交通事故の損害賠償を算出する基準には、3つあり、それぞれ自賠責基準・任意保険基準・弁護士基準と呼ばれます。自賠責基準は、自動車損賠賠償保障法という法律に、補償が受けられる症状とそれに対応した保険金の基準額が定められています。そもそも、この法律の趣旨が、人身事故の被害者に対する最低限の補償を確保することにありますので、補償額も120万円までと高額ではありません。
任意保険基準は、それぞれの保険会社で自由に設定している基準です。会社内部で定めているものですから一般には公開されていません。自賠責基準よりは高額ですが、弁護士基準よりは低額です。
弁護士基準とは、弁護士の団体が出している基準のことです。これは、過去の裁判例をベースにして算出されています。
したがって、争いが、裁判まで持ち込まれた場合に、勝ち取ることができる金額に近いといえるでしょう。

自賠責保険基準

自賠責保険での専業主婦の休業損害の計算は、次のようになります。まず、基礎収入額は、日額5700円と決められています。これに家事を行うことができなかった期間(休業期間)を掛けます。仮に休業期間を30日とすれば、5,700円×30日=171,000円となります。

弁護士基準(裁判基準)

弁護士基準の場合は、賃金センサスを基準とします。この金額は、おおよそ350万円程度ですから、日額では、9,600円程度となるでしょう。
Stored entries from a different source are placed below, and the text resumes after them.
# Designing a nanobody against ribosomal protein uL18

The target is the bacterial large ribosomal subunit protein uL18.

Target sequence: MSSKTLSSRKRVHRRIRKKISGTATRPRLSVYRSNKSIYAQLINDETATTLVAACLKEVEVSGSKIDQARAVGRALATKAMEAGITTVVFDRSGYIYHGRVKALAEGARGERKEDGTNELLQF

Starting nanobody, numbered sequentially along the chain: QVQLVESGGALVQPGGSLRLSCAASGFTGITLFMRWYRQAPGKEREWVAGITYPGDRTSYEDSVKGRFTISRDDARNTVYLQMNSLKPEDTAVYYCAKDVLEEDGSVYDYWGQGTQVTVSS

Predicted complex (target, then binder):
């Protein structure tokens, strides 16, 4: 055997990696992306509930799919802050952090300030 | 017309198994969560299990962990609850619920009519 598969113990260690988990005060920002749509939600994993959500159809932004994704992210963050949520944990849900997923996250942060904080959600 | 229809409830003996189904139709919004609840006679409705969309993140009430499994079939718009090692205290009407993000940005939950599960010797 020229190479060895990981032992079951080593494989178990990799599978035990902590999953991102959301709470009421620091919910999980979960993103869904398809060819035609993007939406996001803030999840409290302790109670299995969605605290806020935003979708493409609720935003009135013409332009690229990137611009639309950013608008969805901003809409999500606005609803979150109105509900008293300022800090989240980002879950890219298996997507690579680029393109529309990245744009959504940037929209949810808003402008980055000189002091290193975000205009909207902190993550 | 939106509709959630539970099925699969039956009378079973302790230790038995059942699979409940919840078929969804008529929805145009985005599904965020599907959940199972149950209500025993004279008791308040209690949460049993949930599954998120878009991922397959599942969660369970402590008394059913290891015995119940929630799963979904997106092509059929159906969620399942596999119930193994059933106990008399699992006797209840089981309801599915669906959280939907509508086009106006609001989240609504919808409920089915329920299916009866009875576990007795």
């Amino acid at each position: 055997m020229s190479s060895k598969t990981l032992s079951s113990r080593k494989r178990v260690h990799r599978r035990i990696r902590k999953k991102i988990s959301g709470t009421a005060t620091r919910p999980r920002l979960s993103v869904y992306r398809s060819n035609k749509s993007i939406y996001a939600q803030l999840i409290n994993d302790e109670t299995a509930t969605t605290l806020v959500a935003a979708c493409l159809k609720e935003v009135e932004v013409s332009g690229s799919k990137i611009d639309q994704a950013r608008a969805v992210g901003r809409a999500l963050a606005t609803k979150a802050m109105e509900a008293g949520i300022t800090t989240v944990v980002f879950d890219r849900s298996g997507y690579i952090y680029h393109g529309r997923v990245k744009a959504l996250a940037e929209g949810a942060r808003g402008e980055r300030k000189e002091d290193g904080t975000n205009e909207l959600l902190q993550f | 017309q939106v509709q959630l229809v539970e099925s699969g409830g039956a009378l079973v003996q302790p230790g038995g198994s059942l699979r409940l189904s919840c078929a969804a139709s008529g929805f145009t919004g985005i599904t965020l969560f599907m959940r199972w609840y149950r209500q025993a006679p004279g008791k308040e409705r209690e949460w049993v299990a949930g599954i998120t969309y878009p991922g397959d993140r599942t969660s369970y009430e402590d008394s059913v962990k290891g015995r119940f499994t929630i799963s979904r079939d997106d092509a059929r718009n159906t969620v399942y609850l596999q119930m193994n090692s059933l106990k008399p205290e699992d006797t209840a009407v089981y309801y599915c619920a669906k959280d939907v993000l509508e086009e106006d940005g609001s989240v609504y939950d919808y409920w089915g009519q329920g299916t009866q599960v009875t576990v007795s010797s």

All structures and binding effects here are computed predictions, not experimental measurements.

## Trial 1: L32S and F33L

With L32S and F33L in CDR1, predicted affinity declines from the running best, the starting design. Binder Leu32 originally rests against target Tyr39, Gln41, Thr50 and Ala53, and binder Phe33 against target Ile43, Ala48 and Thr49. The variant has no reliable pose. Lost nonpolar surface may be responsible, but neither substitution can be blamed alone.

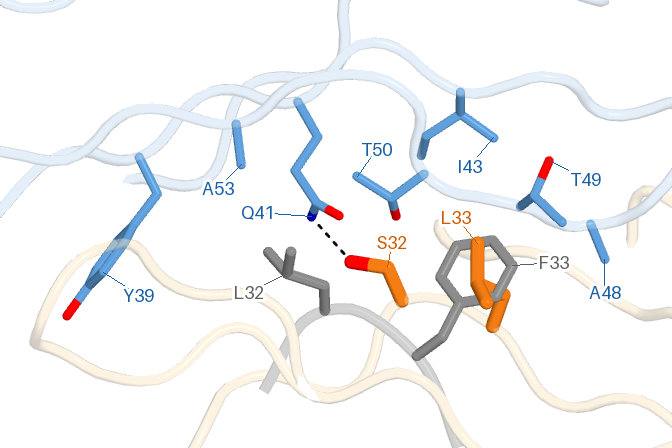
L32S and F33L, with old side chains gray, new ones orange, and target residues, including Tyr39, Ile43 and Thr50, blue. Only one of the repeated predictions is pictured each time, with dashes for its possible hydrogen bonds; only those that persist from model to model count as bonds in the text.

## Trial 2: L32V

したがって、仮に休業期間を30日とすれば、9,600円×30日=288,000円となり、自賠責基準より高額となります。

まとめ

交通事故に遭った場合、専業主婦であっても、休業損害を受けることができます。つまり主婦業は、きちんと金銭的な評価を受けることができるということです。 そして、損害賠償の算定基準には、3つの基準が存在し、それぞれ被害者が受け取ることができる賠償額が異なります。そこで、納得がいく損害賠償を受けるためには、交通事故問題に強い弁護士に相談なさることをおすすめいたします。